« Sans filtre », mais décapant

« Sans filtre », mais décapant

Deux choses m’avaient donné envie de voir le précédent film de Ruben Ostlund, « The Square » : il avait reçu la Palme d’Or à Cannes (c’est toujours un bon présage) et son affiche était des plus intrigantes : on y voyait un homme très musclé, torse nu, l’air farouche, debout sur un table dans un lieu luxueux, au vu des dorures et lambris des murs et plafonds.

On y découvrait une satire tout à fait mordante du milieu de l’art contemporain, et on assistait comme rarement à un grand moment de cinéma comme on voit peu. Sauf chez Tarantino, ou dans « Parasites ». Ceci dit, l’art contemporain est un milieu assez surfait, peuplé de m’as-tu-vu mais aussi des gens cultivés. En revanche, on pouvait réllement craindre le pire avec « Sans filtre ».
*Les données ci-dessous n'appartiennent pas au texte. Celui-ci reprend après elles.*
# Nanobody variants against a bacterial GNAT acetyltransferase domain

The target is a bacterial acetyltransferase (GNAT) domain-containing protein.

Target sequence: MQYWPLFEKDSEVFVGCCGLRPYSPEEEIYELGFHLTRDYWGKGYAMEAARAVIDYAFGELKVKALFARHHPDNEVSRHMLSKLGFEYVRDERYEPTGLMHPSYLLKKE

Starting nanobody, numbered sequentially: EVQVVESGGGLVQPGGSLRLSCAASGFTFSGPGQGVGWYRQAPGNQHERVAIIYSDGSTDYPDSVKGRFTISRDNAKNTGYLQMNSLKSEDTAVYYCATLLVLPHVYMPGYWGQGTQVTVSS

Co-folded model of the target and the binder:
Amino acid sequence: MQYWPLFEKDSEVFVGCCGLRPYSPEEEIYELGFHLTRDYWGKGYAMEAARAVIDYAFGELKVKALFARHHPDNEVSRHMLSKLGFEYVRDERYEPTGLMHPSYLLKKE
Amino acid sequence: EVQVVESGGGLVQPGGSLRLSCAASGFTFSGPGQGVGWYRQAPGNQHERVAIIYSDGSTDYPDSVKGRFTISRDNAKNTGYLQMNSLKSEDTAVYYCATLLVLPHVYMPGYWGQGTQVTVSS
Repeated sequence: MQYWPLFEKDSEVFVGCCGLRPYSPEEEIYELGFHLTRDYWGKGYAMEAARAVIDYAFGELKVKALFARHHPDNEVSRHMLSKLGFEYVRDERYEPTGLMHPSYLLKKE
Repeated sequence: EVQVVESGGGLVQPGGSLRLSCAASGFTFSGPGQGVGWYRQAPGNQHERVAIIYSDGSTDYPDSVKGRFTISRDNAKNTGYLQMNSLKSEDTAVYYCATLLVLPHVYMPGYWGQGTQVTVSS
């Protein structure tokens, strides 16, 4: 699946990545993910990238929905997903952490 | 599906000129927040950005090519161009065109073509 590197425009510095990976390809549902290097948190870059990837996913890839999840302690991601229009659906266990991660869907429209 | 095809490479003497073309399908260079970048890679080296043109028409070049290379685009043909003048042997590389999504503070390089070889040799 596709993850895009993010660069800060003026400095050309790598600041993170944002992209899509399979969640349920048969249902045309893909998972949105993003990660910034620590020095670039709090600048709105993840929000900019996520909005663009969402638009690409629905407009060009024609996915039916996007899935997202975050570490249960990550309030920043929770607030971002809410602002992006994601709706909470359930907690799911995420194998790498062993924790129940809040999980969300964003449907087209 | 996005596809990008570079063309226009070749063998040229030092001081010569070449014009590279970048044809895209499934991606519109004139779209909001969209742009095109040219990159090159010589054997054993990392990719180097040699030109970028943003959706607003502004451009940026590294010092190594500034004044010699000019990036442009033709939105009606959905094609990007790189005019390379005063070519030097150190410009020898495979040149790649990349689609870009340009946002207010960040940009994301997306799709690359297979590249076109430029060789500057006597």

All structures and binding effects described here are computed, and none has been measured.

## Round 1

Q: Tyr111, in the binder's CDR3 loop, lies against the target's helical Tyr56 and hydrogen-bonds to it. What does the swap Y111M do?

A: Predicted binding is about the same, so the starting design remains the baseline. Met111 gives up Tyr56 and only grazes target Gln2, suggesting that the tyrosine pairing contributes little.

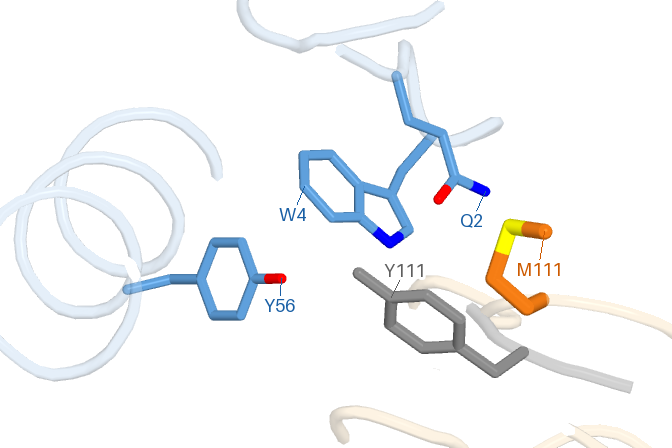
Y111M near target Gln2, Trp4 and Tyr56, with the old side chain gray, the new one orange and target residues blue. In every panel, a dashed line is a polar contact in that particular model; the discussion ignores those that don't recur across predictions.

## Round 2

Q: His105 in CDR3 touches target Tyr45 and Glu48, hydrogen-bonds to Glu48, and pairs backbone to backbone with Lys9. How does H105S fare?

Des influençeurs et des ultra-riches sur un bateau… 

En effet, ce film s’attache au destin… d’un couple composé d’un mannequin et d’une influençeuse, soit le comble de cette culture vouée au superficiel, qui fait la richesse de quelques uns au détriment du temps de cerveau des autres. Résultat : ne vous fiez pas aux premières minutes, ce film est un diesel.

Plus les minutes vont défiler, plus vous allez être captivés par le récit, et ce jusqu’à la dernière minute. Une fois le film fini, on a qu’une envie : relire “L’ile des esclaves” de Marivaux. Ce court roman philosophique à la fois grave dans le fond et léger dans la forme décrit une situation où le pouvoir s’inverse entre dominants et dominés.

L’humanité tombe à l’eau, qu’est-ce qu’il reste?

En prime le réalisateur récidive côté « grand moment » de cinéma. Pour ne pas dire : le climax ultime. Je ne vous en dis pas plus pour ne pas risque de divulgâcher. L’humanité tombe à l’eau, qu’est-ce qu’il reste? Eh oui, Marin Marais a beau figurer sur la bande son (“Sonnerie de Sainte-Geneviève du mont de Paris”), on est loin de l’ambiance janséniste de “Tous les matins du monde”, mais on a bien affaire à un très grand film.

D’ailleurs la Croisette ne s’en est pas remise et notre ami est reparti en Suède avec une deuxième Palme d’Or sous le bras.